The S&P 500 Index ETF: 10 Must-Know Facts to Know Before You Buy

The S&P 500 Index ETF: 10 Must-Know Facts to Know Before You Buy

US stocks have been gaining in popularity over Singapore’s Straits Times Index (SGX: ^STI) due to its better long-term performance.

The SPDR S&P 500 ETF Trust (SGX: S27), an exchange traded fund (ETF) that mimics the movement of the S&P 500, presents a quick way for Singaporean investors to gain exposure to US-listed companies without committing too much capital.

The other benefits of an ETF include lower fees and instant diversification.

In simple terms, if you buy the SPDR S&P 500 ETF, you will own a small piece of all the 500 US-listed companies inside.

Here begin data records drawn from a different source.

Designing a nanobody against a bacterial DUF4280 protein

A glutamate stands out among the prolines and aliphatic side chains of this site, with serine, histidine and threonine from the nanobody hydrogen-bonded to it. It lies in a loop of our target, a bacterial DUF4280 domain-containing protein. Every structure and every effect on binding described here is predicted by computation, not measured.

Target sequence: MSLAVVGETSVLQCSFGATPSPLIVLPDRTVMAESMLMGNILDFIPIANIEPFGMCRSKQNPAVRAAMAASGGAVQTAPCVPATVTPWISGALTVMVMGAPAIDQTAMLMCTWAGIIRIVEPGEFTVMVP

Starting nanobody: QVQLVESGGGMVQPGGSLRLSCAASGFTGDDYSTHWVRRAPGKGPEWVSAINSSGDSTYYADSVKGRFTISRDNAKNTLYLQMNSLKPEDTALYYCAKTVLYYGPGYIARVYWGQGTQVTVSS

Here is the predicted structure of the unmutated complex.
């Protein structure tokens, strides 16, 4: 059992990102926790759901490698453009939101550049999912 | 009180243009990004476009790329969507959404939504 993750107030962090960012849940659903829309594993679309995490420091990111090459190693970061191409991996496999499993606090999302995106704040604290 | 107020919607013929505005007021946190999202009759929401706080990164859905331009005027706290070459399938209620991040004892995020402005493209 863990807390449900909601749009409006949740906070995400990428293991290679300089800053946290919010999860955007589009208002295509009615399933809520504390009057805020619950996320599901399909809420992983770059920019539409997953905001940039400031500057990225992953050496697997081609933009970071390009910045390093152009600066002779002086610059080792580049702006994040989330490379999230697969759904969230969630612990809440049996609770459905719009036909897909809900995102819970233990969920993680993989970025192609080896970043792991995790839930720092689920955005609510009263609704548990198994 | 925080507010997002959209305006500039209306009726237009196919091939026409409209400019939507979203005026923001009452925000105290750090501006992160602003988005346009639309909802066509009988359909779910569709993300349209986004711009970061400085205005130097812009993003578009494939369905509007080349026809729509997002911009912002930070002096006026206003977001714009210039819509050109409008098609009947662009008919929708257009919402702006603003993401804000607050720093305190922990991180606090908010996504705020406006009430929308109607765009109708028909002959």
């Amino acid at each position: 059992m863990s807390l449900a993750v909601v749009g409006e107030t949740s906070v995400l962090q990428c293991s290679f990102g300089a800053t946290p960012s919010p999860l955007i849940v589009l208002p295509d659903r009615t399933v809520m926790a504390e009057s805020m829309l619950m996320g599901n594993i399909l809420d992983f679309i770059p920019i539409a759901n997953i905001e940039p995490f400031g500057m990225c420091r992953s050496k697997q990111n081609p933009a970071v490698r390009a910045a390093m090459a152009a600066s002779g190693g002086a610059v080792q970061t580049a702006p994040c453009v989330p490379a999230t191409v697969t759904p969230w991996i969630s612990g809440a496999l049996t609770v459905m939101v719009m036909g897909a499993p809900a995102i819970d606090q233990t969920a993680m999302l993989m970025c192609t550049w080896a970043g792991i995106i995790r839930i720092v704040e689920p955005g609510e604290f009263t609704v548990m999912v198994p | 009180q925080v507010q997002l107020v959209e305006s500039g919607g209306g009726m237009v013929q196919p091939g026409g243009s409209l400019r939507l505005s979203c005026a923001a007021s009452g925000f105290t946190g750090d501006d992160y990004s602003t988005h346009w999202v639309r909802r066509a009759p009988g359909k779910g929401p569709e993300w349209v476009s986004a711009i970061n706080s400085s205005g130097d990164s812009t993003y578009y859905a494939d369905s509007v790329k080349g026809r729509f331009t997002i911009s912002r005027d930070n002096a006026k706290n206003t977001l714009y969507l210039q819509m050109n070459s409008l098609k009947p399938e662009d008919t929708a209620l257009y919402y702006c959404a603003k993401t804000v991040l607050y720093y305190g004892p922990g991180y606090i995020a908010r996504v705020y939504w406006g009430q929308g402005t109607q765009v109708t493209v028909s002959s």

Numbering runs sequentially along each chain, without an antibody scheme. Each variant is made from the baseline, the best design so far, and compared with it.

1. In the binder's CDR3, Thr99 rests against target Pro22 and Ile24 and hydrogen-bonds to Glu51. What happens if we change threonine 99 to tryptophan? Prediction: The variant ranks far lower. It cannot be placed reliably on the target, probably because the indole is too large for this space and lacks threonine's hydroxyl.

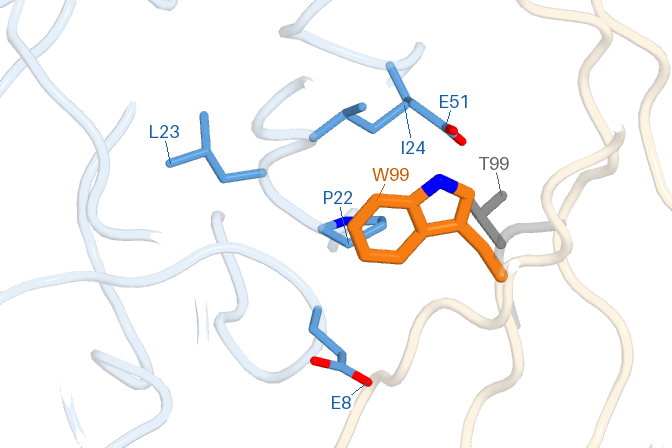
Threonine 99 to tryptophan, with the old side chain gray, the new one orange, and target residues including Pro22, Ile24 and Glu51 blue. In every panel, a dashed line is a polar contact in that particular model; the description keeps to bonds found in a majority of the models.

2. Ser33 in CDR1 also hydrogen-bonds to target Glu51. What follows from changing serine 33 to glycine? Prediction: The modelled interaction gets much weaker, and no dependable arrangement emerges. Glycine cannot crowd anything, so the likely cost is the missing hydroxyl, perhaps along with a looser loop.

That said, before you commit money to this index-tracking fund, there are a few key things you need to know about the index (figures are as of 31 August 2021, unless otherwise stated):

  1. The size of the 500 companies can vary greatly. The largest company in the SPDR S&P 500 ETF is Apple (NASDAQ: AAPL), with a total market cap of US$2.4 trillion. At the other end, the index’s smallest component is “only” US$3.8 billion.
  2. Stocks within the S&P 500 are mostly large cap companies. The mean value of an S&P 500 stock is US$76.1 billion while the median is US$30.6 billion. For context, the largest component within Singapore’s STI is DBS Group Holdings Ltd (SGX: D05) with a market cap of S$78.4 billion or under US$58 billion.
  3. The SPDR S&P 500 ETF’s annualised return between 22 January 1993 (the ETF’s inception) and the end of August 2021, a period approaching 28 years, is 10.55% per year. The STI’s long-term performance, in contrast, was only 6.42% per annum.
  4. The job of an index ETF is to closely match the index’s performance. On this note, the S&P 500’s annualised performance over the same timeframe above is 10.68%. The 0.13% difference between the ETF and the S&P 500’s performance is the fund’s tracking error.
  5. Returns can be impacted by fund expenses. In simple terms, the smaller the expense ratio, the better the returns for investors. The SPDR S&P 500 ETF’s expense ratio was 0.0945%, a relatively low ratio in the Singapore context.
  6. Unlike the STI, the information technology (IT) sector has an outsized influence on the S&P 500, contributing a sector weightage of 27.6%. Almost half of that weight comes from just two companies: Apple and Microsoft (NASDAQ: MSFT), which account for 6.22% and 5.94% of the US index, respectively.
  7. The second most important sector is healthcare, which occupies a 13.3% weightage of the S&P 500. COVID-19 vaccine manufacturers Johnson & Johnson (NYSE: JNJ) and Pfizer (NYSE: PFE), along with healthcare insurance provider UnitedHealth Group (NYSE: UNH) are the largest representatives for this sector.
  8. Consumer discretionary stocks account for almost 12.4% of the S&P 500, making it the third most important sector. The largest contributors would be online retailer Amazon.com (NASDAQ: AMZN), electric carmaker Tesla (NASDAQ: TSLA), and home improvement retailer Home Depot (NYSE: HD).
  9. The next largest sector within the index would be financials at 11.4%. Berkshire Hathaway (NYSE: BRK.B), JP Morgan (NYSE: JPM), and Bank of America Corp. (NYSE: BAC) are the heavyweights of the segment.
  10. Communication services is yet another large contributor with a 11.3% contribution to the S&P 500. The major players in this sector are Google’s parent company, Alphabet (NASDAQ: GOOGL) (NASDAQ: GOOG), Facebook (NASDAQ: FB), and The Walt Disney Company (NYSE: DIS).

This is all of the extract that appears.